In this dissertation we tackle the modelling and analysis of gene regulatory networks. We specifically study the heat shock response, a cellular response by which organisms react to a sudden increase in the ambient temperature. The consequences of such an unmediated temperature increase at the cellular level is the unfolding or aggregation of cell proteins. To combat such effects, cells have evolved an intricate set of feedback and feedforward mechanisms. We present mathematical models that describe the core functionality of these mechanisms in the bacterium Escherichia coli. We illustrate how such models explain dynamic phenomena exhibited by wild type and mutant heat shock responses, corroborate experimental data and guide novel biological experiments.

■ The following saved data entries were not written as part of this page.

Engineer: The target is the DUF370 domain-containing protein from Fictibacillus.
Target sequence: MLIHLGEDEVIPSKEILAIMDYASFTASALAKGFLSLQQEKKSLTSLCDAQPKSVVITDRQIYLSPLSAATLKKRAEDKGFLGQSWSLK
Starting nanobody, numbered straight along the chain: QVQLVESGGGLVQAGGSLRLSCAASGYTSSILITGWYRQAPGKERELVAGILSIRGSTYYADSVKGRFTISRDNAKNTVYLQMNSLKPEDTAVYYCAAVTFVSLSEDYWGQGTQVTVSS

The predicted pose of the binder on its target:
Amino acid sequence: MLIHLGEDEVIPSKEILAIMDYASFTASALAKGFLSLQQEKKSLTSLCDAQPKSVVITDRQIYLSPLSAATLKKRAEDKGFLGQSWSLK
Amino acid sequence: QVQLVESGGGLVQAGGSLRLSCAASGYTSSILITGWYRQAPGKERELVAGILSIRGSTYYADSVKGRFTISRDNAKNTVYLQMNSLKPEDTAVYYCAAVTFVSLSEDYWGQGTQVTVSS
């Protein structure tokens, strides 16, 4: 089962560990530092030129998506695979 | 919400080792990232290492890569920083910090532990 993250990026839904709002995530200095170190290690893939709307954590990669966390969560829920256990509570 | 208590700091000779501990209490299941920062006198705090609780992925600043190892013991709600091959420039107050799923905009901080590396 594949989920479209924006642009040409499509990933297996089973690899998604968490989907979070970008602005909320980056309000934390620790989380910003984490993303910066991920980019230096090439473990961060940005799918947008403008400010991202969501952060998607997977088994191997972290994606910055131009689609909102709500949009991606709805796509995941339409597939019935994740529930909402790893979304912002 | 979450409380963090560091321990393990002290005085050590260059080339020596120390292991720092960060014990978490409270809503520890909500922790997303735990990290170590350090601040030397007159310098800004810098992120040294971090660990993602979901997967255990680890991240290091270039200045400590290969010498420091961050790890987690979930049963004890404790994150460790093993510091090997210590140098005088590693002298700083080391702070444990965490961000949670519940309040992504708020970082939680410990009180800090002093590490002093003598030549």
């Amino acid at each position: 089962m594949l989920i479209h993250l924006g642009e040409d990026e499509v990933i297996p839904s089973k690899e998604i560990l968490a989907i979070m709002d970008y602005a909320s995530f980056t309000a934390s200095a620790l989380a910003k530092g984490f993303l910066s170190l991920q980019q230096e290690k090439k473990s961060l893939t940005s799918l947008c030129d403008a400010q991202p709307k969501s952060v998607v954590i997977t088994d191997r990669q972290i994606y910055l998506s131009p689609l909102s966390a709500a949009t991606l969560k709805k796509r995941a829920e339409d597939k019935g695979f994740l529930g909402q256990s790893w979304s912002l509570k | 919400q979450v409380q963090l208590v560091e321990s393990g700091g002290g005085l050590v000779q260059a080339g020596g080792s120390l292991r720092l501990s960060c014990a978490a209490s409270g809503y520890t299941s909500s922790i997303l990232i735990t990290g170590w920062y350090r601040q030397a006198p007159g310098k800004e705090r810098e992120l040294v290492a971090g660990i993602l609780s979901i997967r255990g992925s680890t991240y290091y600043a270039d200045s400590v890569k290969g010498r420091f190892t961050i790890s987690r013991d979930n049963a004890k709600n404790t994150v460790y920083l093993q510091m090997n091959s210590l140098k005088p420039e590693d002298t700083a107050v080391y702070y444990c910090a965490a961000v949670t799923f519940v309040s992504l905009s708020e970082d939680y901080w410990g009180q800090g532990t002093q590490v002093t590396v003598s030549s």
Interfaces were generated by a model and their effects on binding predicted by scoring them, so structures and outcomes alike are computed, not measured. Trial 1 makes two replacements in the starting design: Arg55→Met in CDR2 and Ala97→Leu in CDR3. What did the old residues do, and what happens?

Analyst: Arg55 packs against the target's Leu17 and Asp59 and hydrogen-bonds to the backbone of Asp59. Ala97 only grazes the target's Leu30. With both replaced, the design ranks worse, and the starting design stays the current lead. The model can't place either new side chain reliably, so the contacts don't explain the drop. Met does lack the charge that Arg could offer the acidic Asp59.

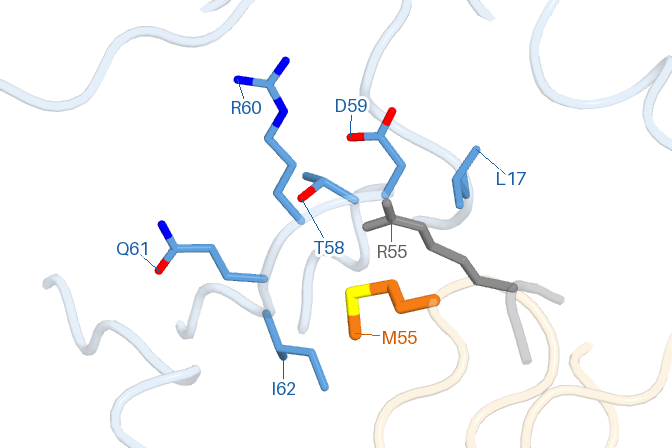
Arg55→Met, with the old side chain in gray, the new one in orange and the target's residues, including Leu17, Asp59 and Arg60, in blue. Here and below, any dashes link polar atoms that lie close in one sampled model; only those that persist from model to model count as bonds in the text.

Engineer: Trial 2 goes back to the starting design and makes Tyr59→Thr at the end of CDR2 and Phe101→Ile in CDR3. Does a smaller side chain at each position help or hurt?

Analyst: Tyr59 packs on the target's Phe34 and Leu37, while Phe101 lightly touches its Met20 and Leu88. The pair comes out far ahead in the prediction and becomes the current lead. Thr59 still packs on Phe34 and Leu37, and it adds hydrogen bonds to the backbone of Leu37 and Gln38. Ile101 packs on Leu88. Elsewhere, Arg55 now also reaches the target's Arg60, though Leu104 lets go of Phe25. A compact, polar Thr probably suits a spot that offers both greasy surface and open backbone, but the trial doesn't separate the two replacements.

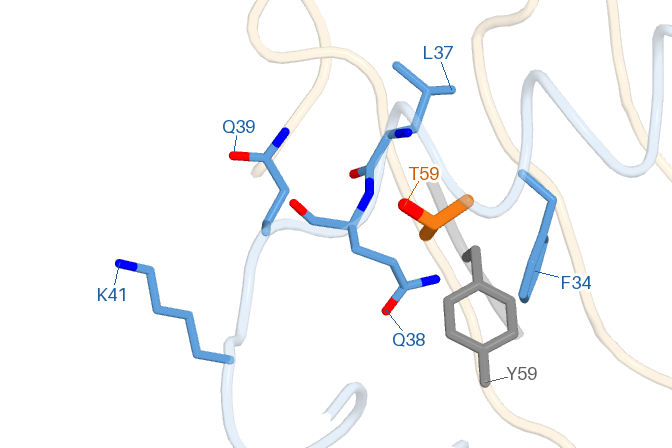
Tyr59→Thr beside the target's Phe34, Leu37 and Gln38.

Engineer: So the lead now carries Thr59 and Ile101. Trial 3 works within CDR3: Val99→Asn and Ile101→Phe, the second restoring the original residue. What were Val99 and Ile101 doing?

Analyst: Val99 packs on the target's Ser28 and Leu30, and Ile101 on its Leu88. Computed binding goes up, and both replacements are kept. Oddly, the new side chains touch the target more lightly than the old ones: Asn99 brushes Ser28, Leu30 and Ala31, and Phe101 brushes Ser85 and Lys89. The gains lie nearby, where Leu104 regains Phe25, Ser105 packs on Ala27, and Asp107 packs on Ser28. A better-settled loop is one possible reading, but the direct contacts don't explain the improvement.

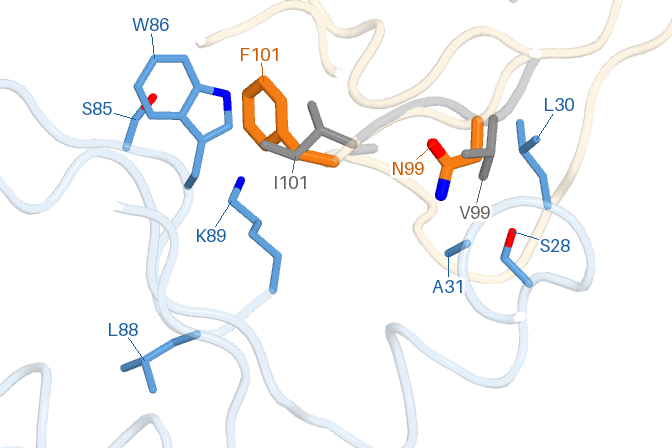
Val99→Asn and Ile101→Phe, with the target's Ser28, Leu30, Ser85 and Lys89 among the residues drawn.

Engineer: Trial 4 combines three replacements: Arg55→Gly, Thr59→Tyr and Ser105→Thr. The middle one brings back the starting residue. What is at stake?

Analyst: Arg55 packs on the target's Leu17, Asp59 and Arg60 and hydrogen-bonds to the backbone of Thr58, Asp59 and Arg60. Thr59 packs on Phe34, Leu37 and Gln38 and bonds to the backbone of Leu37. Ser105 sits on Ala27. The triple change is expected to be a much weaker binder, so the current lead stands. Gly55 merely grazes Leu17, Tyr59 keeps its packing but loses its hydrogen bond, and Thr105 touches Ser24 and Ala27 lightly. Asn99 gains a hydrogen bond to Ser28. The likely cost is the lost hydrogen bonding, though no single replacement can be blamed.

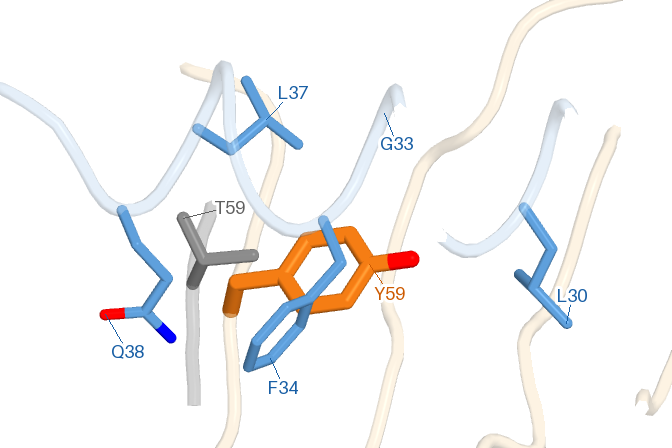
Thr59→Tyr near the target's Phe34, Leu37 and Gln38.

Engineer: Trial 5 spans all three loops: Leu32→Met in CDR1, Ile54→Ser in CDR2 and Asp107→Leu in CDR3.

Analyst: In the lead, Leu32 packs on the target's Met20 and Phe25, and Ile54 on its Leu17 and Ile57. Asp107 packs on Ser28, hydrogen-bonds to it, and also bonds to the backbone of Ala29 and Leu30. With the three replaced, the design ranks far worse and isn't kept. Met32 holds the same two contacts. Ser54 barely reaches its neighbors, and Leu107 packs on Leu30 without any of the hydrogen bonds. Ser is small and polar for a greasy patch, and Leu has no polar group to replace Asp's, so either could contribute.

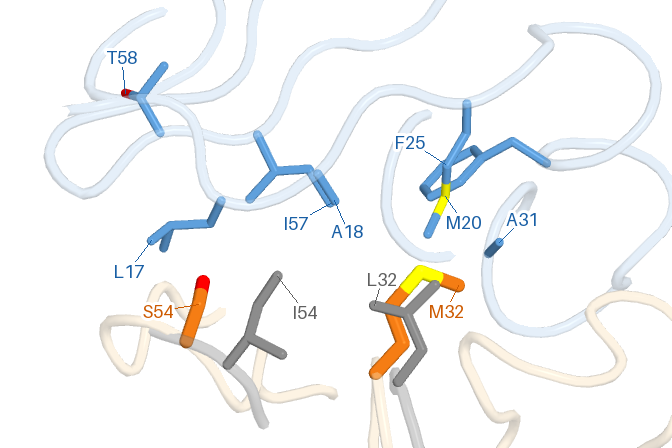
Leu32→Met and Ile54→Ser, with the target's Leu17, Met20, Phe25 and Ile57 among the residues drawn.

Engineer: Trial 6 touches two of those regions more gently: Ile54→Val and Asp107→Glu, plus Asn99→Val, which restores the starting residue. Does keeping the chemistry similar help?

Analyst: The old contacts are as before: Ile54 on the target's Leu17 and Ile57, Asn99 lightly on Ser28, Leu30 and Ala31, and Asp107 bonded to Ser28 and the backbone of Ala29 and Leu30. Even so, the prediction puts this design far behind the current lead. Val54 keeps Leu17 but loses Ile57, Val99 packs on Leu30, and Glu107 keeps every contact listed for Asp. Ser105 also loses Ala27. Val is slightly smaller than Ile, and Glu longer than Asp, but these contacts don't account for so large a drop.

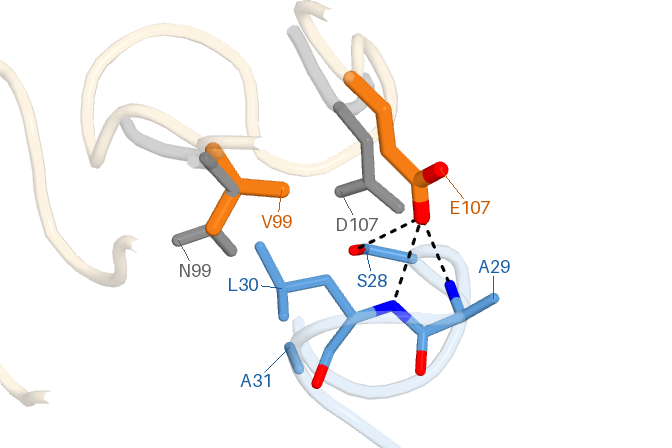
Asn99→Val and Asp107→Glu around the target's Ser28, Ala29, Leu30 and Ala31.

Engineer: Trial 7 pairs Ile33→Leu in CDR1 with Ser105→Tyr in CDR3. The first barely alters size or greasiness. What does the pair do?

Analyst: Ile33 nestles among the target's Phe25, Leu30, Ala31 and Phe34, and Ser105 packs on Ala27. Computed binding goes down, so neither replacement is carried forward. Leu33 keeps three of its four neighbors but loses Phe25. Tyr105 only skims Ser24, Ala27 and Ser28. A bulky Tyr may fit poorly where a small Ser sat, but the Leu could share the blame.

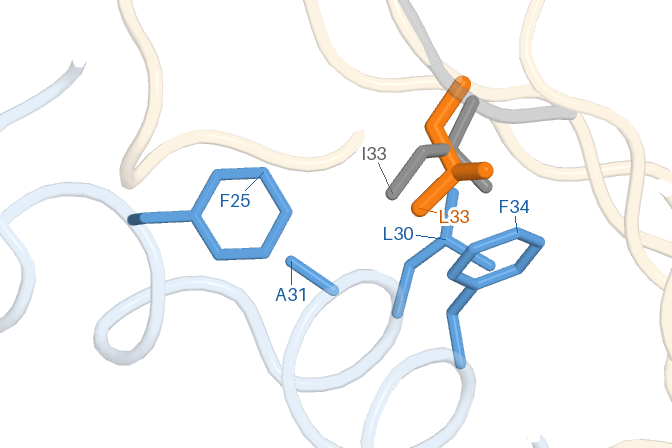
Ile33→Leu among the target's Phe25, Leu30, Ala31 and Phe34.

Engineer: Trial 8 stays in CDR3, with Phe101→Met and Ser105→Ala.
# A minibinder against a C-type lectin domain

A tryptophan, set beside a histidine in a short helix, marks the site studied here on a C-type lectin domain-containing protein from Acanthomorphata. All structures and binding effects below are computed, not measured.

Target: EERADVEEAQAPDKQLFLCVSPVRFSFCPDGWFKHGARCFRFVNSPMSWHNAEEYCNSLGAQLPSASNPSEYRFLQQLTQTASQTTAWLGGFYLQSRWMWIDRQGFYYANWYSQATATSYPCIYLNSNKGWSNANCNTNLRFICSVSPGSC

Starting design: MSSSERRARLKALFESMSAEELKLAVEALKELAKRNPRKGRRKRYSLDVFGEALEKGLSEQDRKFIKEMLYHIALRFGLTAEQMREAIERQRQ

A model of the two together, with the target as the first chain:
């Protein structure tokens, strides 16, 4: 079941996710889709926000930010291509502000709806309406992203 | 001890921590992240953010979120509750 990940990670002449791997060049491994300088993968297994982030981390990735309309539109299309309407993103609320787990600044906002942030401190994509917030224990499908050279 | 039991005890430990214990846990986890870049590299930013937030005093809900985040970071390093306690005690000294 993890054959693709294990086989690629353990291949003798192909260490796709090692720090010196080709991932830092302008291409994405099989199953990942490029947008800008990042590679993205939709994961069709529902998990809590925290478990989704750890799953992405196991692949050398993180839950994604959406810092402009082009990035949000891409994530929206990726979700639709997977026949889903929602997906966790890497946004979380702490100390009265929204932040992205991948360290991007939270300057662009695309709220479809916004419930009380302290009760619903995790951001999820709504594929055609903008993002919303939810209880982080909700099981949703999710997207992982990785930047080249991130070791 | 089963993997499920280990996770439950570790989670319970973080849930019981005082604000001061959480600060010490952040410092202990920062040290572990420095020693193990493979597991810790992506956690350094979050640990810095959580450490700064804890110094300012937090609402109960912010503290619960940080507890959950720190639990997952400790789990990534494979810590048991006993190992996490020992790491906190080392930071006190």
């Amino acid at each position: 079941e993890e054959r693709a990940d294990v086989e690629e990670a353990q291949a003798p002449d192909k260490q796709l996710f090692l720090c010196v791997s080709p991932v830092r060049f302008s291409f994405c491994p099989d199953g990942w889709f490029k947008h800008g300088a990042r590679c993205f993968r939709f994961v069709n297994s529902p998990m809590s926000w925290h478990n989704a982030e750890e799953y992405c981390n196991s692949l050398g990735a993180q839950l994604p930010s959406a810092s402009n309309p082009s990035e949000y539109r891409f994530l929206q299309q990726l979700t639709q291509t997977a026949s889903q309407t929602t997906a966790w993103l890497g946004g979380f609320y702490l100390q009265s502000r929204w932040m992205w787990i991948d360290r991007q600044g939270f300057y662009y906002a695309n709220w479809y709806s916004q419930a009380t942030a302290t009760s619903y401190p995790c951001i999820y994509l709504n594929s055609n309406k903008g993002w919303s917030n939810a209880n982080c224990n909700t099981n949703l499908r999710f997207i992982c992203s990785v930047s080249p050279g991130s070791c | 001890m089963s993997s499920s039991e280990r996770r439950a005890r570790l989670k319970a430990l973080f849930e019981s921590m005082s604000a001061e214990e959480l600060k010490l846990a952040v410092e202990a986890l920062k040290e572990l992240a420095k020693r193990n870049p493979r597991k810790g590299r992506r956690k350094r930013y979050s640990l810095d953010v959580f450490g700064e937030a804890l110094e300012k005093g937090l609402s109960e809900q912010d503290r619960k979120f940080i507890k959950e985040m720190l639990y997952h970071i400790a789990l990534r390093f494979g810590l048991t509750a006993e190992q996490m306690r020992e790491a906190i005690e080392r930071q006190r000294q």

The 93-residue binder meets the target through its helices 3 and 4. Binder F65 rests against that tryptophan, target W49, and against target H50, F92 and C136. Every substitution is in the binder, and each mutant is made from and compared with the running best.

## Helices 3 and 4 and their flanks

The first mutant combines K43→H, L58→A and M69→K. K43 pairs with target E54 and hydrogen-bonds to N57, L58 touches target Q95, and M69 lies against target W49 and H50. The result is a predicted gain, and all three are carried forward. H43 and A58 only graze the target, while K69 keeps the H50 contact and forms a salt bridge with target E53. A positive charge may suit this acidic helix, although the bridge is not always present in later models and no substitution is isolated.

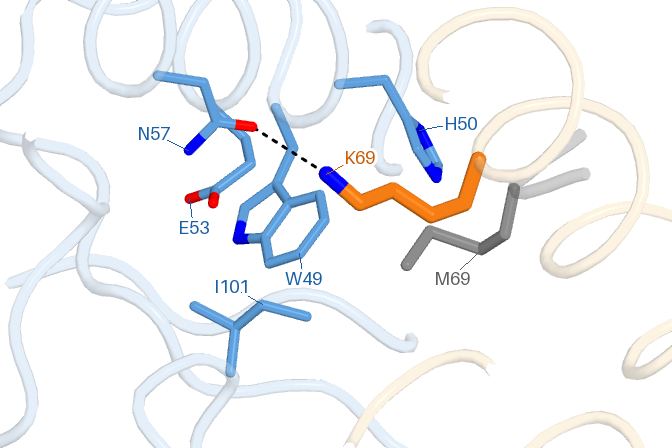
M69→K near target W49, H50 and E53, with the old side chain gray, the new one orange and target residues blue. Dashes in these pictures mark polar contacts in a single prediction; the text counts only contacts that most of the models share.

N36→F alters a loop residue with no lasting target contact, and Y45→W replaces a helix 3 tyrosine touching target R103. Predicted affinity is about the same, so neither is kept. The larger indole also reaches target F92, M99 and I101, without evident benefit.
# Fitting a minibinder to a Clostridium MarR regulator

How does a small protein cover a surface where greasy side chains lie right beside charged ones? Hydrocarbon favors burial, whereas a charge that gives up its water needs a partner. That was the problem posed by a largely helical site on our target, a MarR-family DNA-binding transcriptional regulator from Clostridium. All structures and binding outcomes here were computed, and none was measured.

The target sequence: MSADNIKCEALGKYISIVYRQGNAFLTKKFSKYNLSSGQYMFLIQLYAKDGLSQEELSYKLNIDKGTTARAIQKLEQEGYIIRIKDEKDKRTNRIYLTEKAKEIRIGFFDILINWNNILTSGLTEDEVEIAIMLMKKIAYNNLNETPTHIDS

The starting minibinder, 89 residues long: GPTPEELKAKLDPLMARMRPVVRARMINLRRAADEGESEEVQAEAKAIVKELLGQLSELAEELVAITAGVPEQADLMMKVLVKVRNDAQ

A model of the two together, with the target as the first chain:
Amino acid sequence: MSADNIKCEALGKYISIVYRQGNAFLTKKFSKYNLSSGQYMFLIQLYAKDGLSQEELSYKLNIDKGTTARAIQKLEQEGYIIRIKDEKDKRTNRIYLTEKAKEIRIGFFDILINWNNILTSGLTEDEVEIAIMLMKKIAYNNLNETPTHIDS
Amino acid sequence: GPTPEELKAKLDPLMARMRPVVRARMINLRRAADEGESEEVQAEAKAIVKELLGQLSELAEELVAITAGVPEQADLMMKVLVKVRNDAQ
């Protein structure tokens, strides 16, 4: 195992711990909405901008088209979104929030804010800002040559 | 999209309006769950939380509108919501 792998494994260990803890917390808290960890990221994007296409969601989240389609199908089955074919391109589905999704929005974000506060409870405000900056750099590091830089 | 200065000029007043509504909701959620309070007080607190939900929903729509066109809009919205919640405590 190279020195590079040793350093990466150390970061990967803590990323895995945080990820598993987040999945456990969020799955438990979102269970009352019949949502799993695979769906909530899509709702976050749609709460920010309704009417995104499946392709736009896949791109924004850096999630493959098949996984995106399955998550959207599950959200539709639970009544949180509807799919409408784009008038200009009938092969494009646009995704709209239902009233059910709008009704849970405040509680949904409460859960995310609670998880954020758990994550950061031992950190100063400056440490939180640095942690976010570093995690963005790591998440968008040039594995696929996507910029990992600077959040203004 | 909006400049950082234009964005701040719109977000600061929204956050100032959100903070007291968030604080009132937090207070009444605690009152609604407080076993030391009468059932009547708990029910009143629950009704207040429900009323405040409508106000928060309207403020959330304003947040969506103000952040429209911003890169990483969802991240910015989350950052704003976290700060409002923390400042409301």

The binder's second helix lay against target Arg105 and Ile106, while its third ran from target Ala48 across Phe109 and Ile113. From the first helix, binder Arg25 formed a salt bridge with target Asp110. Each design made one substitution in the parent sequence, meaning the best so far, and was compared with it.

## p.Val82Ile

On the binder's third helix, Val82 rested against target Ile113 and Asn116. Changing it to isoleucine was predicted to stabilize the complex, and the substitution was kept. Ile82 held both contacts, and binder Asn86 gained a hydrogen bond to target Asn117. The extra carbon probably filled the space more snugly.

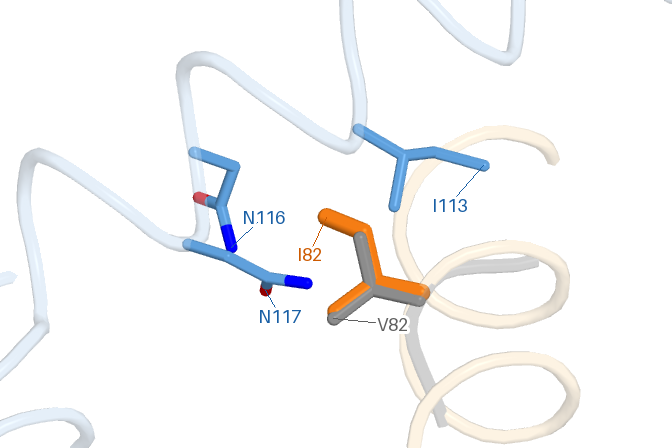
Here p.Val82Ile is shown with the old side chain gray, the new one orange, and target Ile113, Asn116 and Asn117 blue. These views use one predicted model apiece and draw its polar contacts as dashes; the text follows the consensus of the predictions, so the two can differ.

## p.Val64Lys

Furthermore, we demonstrate several design principles that appear to have shaped the feedback structure of the heat shock system. Specifically, we demonstrate the role of the various feedback strategies in achieving efficiency, robustness, stability, good transient response, and noise rejection in the presence of limited cellular energies and materials. Examined from this perspective, the heat shock model can be decomposed into functional modules that possess the characteristics of more familiar modular structures present in a typical technological control system.;Since gene regulatory networks are permanently affected by various sources of noise, we study in some detail the design principles that dictate the level of this noise and point to various strategies that lead to noise attenuation or exploitation in these systems. Specifically, we focus on noise attenuation by means of regulated protein stability, a mechanism used in the heat shock response system and ubiquitously present in a plethora of other cellular mechanisms. Although noise is traditionally associated with detrimental effects that interfere with orderly operation, we demonstrate that it can also be at the source of constructive behavior. We focus on coherence resonance as an example of noise-enhanced behavior and discuss the possibility of its occurrence in a number of simplified gene regulatory network models.;Finally, we suggest stochastic stability theory as a necessary tool to insure the absence of qualitative noise-induced change of behavior in biological systems. We illustrate this viewpoint through two relevant examples.